◆ What is being asked
Your answer should consist only of the records, copied exactly, with the images removed.

Records from a data source
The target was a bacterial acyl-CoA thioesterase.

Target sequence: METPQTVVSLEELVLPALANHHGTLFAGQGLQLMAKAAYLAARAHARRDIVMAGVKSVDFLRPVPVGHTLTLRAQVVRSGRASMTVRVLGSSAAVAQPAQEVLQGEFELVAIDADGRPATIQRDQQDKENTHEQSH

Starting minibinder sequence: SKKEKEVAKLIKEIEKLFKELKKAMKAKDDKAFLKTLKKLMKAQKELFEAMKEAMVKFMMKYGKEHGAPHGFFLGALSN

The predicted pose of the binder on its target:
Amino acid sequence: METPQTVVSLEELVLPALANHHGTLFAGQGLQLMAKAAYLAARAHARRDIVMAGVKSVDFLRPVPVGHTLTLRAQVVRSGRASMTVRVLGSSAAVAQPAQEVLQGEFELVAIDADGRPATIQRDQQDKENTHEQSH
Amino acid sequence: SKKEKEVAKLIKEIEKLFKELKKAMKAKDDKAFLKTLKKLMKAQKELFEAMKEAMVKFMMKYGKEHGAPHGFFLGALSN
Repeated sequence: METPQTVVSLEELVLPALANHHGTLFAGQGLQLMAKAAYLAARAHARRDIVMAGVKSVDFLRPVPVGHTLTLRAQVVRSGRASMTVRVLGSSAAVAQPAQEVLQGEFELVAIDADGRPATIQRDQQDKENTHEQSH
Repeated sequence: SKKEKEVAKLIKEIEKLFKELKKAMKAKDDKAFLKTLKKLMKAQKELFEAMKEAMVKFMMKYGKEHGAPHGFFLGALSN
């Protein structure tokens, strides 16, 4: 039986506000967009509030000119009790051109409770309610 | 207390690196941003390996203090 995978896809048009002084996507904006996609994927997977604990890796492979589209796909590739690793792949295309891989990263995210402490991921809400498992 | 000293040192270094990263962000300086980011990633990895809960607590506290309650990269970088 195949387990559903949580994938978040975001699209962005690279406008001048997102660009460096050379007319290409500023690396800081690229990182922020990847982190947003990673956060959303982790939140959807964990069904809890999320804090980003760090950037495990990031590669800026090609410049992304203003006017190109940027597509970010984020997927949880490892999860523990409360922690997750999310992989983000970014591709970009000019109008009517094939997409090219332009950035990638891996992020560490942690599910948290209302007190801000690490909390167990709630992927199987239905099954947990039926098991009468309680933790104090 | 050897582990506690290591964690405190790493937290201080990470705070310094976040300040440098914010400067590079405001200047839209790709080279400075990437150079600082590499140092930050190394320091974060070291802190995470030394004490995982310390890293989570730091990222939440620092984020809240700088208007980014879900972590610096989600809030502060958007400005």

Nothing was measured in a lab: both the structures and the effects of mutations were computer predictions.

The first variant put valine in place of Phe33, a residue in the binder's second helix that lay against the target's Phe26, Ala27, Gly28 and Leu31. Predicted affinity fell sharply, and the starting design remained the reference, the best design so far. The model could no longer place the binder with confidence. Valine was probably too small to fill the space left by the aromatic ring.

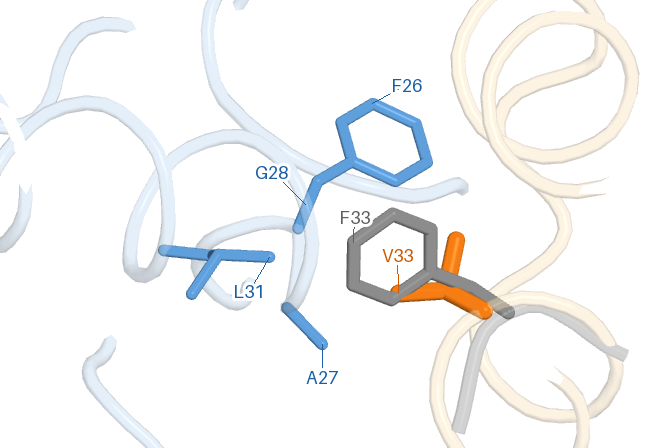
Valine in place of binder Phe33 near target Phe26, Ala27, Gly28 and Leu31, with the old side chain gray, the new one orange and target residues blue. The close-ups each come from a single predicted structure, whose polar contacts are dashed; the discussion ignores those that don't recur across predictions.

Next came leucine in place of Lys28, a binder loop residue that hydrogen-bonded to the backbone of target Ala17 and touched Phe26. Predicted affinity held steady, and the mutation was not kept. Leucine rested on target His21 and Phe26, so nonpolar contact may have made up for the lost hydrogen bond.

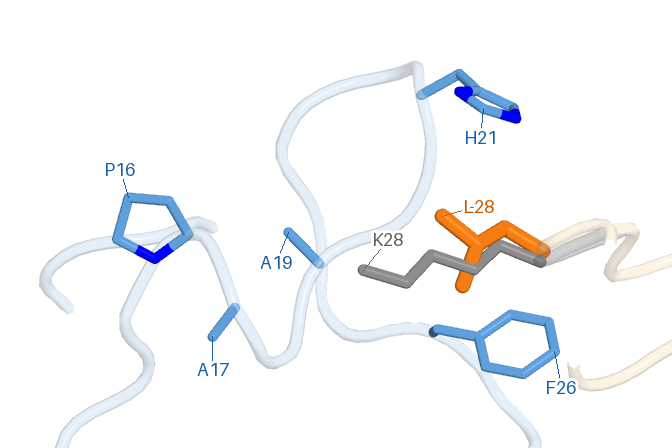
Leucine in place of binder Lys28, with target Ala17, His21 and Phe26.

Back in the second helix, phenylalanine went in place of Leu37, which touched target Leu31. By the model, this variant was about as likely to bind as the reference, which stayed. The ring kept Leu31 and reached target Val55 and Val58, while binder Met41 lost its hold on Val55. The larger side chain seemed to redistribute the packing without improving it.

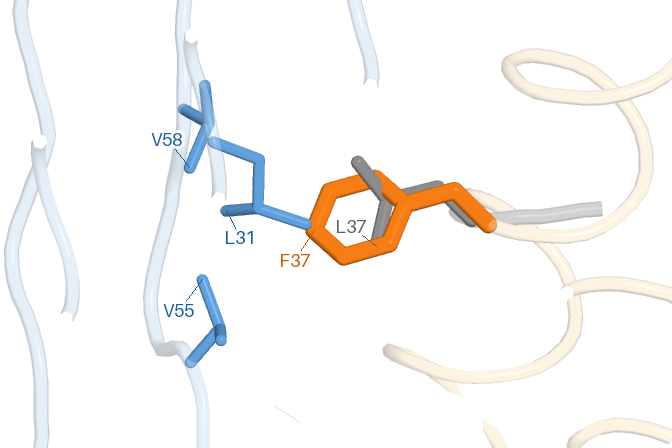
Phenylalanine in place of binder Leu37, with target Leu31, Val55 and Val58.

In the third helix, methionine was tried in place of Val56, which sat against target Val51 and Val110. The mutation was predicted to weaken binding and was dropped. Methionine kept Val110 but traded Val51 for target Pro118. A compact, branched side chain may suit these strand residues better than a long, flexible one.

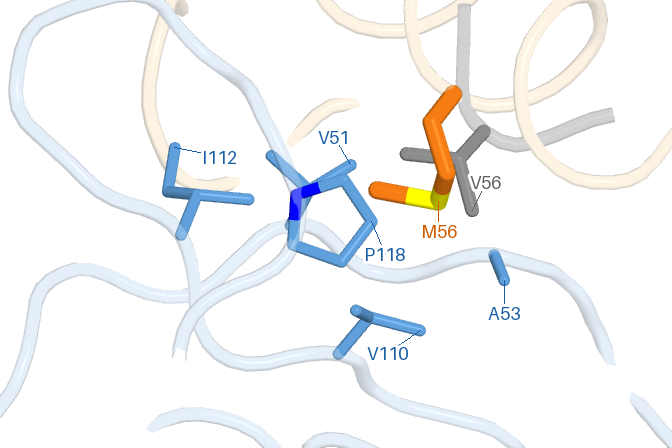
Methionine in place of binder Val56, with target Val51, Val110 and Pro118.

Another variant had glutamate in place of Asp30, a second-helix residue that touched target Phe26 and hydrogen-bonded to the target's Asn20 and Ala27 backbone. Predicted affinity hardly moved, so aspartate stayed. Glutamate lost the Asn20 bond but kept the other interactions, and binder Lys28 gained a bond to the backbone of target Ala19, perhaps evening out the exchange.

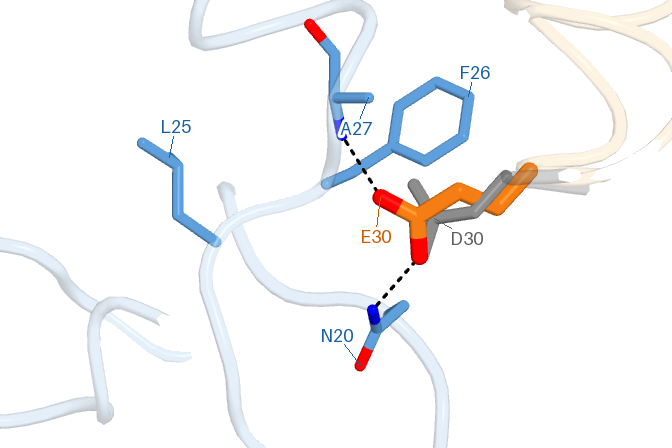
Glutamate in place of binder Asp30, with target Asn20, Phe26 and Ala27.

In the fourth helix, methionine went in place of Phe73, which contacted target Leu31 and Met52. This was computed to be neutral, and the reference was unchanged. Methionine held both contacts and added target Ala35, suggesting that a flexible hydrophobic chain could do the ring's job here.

◆ Exercise output
The target was a bacterial acyl-CoA thioesterase.

Target sequence: METPQTVVSLEELVLPALANHHGTLFAGQGLQLMAKAAYLAARAHARRDIVMAGVKSVDFLRPVPVGHTLTLRAQVVRSGRASMTVRVLGSSAAVAQPAQEVLQGEFELVAIDADGRPATIQRDQQDKENTHEQSH

Starting minibinder sequence: SKKEKEVAKLIKEIEKLFKELKKAMKAKDDKAFLKTLKKLMKAQKELFEAMKEAMVKFMMKYGKEHGAPHGFFLGALSN

The predicted pose of the binder on its target:
Amino acid sequence: METPQTVVSLEELVLPALANHHGTLFAGQGLQLMAKAAYLAARAHARRDIVMAGVKSVDFLRPVPVGHTLTLRAQVVRSGRASMTVRVLGSSAAVAQPAQEVLQGEFELVAIDADGRPATIQRDQQDKENTHEQSH
Amino acid sequence: SKKEKEVAKLIKEIEKLFKELKKAMKAKDDKAFLKTLKKLMKAQKELFEAMKEAMVKFMMKYGKEHGAPHGFFLGALSN
Repeated sequence: METPQTVVSLEELVLPALANHHGTLFAGQGLQLMAKAAYLAARAHARRDIVMAGVKSVDFLRPVPVGHTLTLRAQVVRSGRASMTVRVLGSSAAVAQPAQEVLQGEFELVAIDADGRPATIQRDQQDKENTHEQSH
Repeated sequence: SKKEKEVAKLIKEIEKLFKELKKAMKAKDDKAFLKTLKKLMKAQKELFEAMKEAMVKFMMKYGKEHGAPHGFFLGALSN
């Protein structure tokens, strides 16, 4: 039986506000967009509030000119009790051109409770309610 | 207390690196941003390996203090 995978896809048009002084996507904006996609994927997977604990890796492979589209796909590739690793792949295309891989990263995210402490991921809400498992 | 000293040192270094990263962000300086980011990633990895809960607590506290309650990269970088 195949387990559903949580994938978040975001699209962005690279406008001048997102660009460096050379007319290409500023690396800081690229990182922020990847982190947003990673956060959303982790939140959807964990069904809890999320804090980003760090950037495990990031590669800026090609410049992304203003006017190109940027597509970010984020997927949880490892999860523990409360922690997750999310992989983000970014591709970009000019109008009517094939997409090219332009950035990638891996992020560490942690599910948290209302007190801000690490909390167990709630992927199987239905099954947990039926098991009468309680933790104090 | 050897582990506690290591964690405190790493937290201080990470705070310094976040300040440098914010400067590079405001200047839209790709080279400075990437150079600082590499140092930050190394320091974060070291802190995470030394004490995982310390890293989570730091990222939440620092984020809240700088208007980014879900972590610096989600809030502060958007400005």

Nothing was measured in a lab: both the structures and the effects of mutations were computer predictions.

The first variant put valine in place of Phe33, a residue in the binder's second helix that lay against the target's Phe26, Ala27, Gly28 and Leu31. Predicted affinity fell sharply, and the starting design remained the reference, the best design so far. The model could no longer place the binder with confidence. Valine was probably too small to fill the space left by the aromatic ring.

Valine in place of binder Phe33 near target Phe26, Ala27, Gly28 and Leu31, with the old side chain gray, the new one orange and target residues blue. The close-ups each come from a single predicted structure, whose polar contacts are dashed; the discussion ignores those that don't recur across predictions.

Next came leucine in place of Lys28, a binder loop residue that hydrogen-bonded to the backbone of target Ala17 and touched Phe26. Predicted affinity held steady, and the mutation was not kept. Leucine rested on target His21 and Phe26, so nonpolar contact may have made up for the lost hydrogen bond.

Leucine in place of binder Lys28, with target Ala17, His21 and Phe26.

Back in the second helix, phenylalanine went in place of Leu37, which touched target Leu31. By the model, this variant was about as likely to bind as the reference, which stayed. The ring kept Leu31 and reached target Val55 and Val58, while binder Met41 lost its hold on Val55. The larger side chain seemed to redistribute the packing without improving it.

Phenylalanine in place of binder Leu37, with target Leu31, Val55 and Val58.

In the third helix, methionine was tried in place of Val56, which sat against target Val51 and Val110. The mutation was predicted to weaken binding and was dropped. Methionine kept Val110 but traded Val51 for target Pro118. A compact, branched side chain may suit these strand residues better than a long, flexible one.

Methionine in place of binder Val56, with target Val51, Val110 and Pro118.

Another variant had glutamate in place of Asp30, a second-helix residue that touched target Phe26 and hydrogen-bonded to the target's Asn20 and Ala27 backbone. Predicted affinity hardly moved, so aspartate stayed. Glutamate lost the Asn20 bond but kept the other interactions, and binder Lys28 gained a bond to the backbone of target Ala19, perhaps evening out the exchange.

Glutamate in place of binder Asp30, with target Asn20, Phe26 and Ala27.

In the fourth helix, methionine went in place of Phe73, which contacted target Leu31 and Met52. This was computed to be neutral, and the reference was unchanged. Methionine held both contacts and added target Ala35, suggesting that a flexible hydrophobic chain could do the ring's job here.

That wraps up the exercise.